▶ _Materials provided_
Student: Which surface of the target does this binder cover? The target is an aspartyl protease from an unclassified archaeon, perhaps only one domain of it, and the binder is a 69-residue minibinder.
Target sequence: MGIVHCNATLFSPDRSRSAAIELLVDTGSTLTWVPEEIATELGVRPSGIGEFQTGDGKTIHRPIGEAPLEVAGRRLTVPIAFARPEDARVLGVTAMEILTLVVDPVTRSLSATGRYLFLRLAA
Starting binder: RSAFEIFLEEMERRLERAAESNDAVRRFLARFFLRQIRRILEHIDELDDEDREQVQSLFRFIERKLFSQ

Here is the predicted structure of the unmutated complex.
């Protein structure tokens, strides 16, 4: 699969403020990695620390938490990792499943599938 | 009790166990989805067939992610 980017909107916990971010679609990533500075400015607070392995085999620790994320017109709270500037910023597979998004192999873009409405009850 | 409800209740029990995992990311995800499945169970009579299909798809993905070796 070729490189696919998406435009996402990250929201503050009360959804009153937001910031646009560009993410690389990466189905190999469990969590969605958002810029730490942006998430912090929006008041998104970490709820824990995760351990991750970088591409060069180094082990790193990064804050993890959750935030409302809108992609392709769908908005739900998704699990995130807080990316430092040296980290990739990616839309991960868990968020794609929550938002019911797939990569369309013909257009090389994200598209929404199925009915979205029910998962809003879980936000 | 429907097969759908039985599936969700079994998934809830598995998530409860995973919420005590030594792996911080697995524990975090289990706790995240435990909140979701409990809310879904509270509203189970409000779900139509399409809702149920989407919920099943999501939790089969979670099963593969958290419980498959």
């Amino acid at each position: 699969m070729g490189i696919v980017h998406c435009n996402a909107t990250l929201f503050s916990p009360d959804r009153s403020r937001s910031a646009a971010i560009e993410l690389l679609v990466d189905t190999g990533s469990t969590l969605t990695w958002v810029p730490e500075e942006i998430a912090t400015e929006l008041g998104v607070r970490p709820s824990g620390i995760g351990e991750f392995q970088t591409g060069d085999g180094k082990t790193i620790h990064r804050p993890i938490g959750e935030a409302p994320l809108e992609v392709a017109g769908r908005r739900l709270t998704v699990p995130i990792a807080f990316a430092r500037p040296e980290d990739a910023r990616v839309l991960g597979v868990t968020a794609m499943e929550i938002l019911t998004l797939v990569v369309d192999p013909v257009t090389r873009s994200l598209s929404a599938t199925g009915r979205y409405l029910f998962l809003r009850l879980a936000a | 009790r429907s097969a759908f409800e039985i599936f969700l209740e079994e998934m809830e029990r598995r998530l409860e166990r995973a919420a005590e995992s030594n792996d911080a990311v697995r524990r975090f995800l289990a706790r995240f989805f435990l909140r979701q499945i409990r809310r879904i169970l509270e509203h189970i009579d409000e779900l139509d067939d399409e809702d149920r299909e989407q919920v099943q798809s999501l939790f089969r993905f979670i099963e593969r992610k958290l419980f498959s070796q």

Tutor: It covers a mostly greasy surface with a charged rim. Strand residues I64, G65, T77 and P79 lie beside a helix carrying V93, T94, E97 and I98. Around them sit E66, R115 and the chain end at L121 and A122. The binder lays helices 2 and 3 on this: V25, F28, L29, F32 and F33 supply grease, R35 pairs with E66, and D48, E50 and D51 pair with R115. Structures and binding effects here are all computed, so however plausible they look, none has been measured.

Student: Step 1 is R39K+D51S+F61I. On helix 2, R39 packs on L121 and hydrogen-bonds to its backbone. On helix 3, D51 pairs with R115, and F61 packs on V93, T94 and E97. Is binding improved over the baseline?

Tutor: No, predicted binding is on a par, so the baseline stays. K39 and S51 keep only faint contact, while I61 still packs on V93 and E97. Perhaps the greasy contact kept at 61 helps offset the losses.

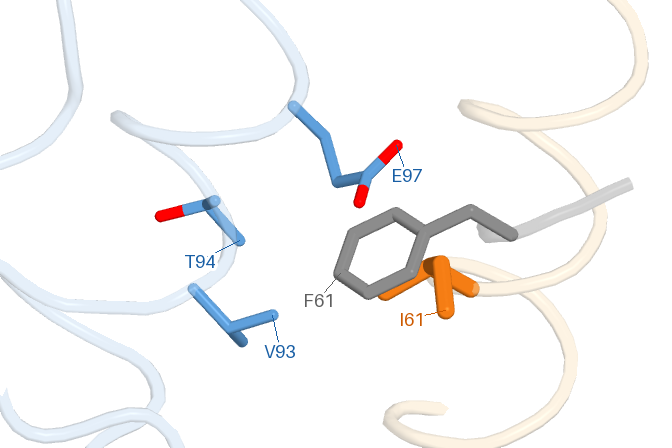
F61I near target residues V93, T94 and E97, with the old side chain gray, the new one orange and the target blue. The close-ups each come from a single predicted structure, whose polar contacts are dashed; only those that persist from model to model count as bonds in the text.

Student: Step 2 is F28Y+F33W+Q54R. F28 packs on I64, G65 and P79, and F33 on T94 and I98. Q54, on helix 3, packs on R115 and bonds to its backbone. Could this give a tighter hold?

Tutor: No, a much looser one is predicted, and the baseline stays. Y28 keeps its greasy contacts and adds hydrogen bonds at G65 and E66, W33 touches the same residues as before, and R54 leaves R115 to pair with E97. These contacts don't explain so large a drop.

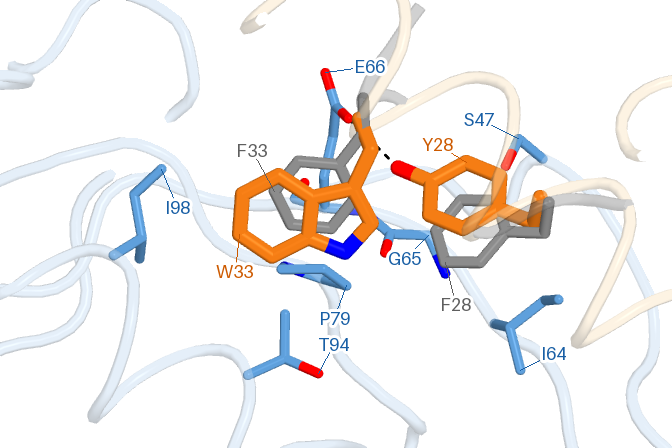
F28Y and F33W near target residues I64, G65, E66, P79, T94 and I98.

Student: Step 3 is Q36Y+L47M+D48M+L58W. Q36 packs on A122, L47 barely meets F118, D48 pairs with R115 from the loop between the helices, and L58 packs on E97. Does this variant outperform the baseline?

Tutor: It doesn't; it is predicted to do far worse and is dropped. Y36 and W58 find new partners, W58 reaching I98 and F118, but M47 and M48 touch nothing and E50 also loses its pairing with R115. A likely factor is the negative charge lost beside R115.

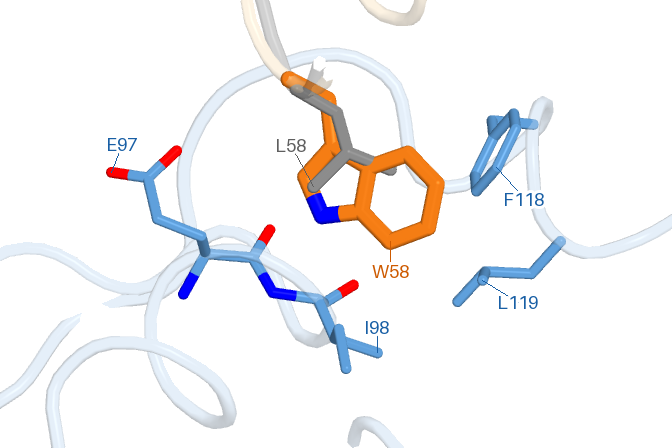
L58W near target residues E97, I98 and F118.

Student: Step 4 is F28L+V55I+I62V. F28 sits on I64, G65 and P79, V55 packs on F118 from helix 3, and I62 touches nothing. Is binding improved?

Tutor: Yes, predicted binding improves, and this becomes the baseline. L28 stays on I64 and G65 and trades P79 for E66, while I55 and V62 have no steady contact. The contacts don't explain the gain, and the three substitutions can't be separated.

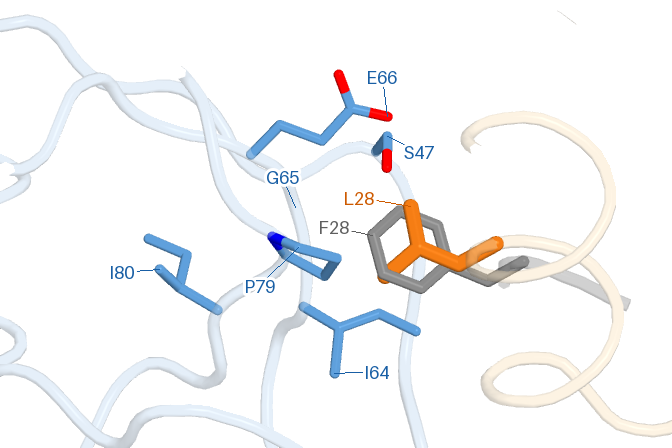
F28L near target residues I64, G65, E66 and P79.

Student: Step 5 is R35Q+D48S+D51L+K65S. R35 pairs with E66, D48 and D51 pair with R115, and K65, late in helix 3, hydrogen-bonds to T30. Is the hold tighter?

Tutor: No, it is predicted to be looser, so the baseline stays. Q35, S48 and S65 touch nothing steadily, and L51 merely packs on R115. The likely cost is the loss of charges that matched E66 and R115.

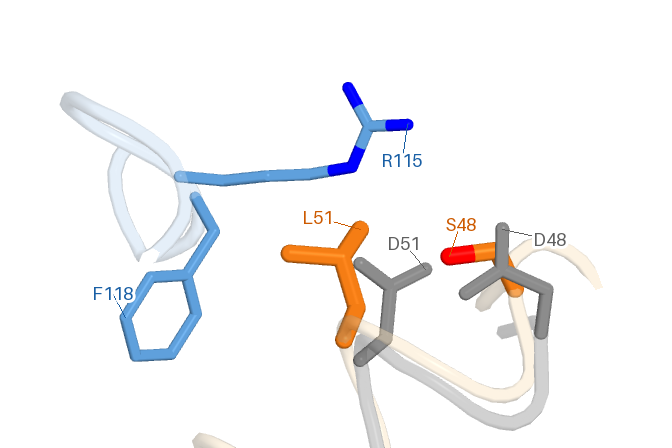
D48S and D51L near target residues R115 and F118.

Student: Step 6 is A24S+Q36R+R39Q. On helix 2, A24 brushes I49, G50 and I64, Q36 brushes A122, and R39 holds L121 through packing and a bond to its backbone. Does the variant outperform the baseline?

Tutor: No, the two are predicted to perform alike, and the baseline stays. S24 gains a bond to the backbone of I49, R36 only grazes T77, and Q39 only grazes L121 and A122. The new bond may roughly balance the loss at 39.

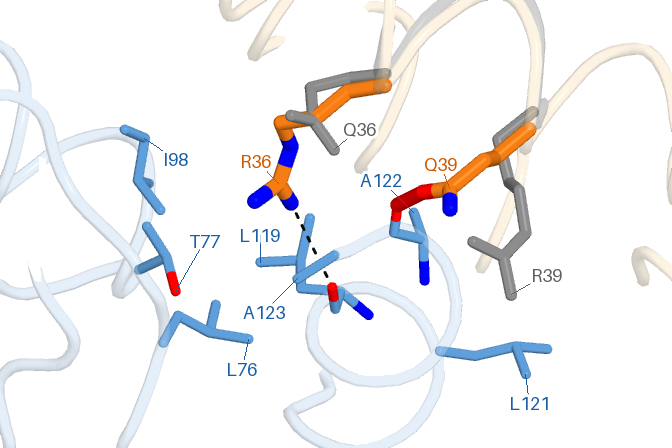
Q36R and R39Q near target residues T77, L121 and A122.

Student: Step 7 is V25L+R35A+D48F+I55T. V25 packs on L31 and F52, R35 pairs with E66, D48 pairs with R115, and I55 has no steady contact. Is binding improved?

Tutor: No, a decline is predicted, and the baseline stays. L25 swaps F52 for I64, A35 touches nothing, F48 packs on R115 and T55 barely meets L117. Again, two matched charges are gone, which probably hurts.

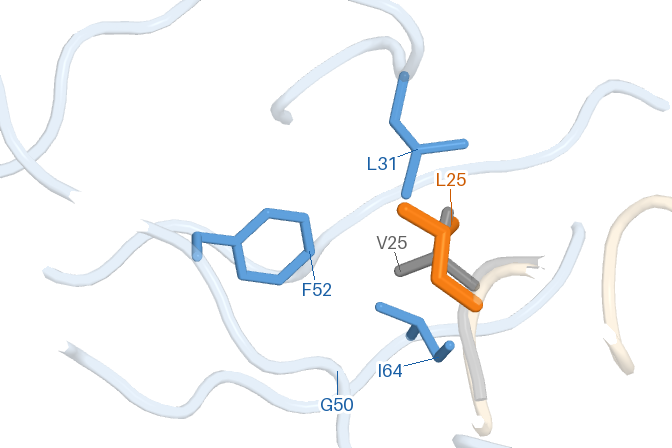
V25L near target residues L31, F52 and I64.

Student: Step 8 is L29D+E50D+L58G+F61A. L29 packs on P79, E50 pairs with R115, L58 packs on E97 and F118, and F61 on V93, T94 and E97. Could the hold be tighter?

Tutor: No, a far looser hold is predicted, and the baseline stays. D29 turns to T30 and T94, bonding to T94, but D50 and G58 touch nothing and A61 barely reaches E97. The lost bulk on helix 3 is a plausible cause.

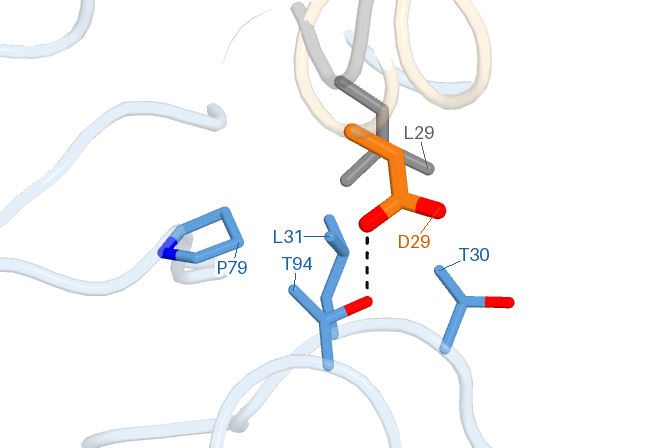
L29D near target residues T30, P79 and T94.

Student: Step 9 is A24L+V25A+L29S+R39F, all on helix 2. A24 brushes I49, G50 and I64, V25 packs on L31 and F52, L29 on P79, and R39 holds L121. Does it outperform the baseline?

▶ _What you should do_
Please print exactly the lines from the line containing "Student: Step 6" through the end of the records above, both included, leaving out every picture.

▶ _Your response_
Student: Step 6 is A24S+Q36R+R39Q. On helix 2, A24 brushes I49, G50 and I64, Q36 brushes A122, and R39 holds L121 through packing and a bond to its backbone. Does the variant outperform the baseline?

Tutor: No, the two are predicted to perform alike, and the baseline stays. S24 gains a bond to the backbone of I49, R36 only grazes T77, and Q39 only grazes L121 and A122. The new bond may roughly balance the loss at 39.

Q36R and R39Q near target residues T77, L121 and A122.

Student: Step 7 is V25L+R35A+D48F+I55T. V25 packs on L31 and F52, R35 pairs with E66, D48 pairs with R115, and I55 has no steady contact. Is binding improved?

Tutor: No, a decline is predicted, and the baseline stays. L25 swaps F52 for I64, A35 touches nothing, F48 packs on R115 and T55 barely meets L117. Again, two matched charges are gone, which probably hurts.

V25L near target residues L31, F52 and I64.

Student: Step 8 is L29D+E50D+L58G+F61A. L29 packs on P79, E50 pairs with R115, L58 packs on E97 and F118, and F61 on V93, T94 and E97. Could the hold be tighter?

Tutor: No, a far looser hold is predicted, and the baseline stays. D29 turns to T30 and T94, bonding to T94, but D50 and G58 touch nothing and A61 barely reaches E97. The lost bulk on helix 3 is a plausible cause.

L29D near target residues T30, P79 and T94.

Student: Step 9 is A24L+V25A+L29S+R39F, all on helix 2. A24 brushes I49, G50 and I64, V25 packs on L31 and F52, L29 on P79, and R39 holds L121. Does it outperform the baseline?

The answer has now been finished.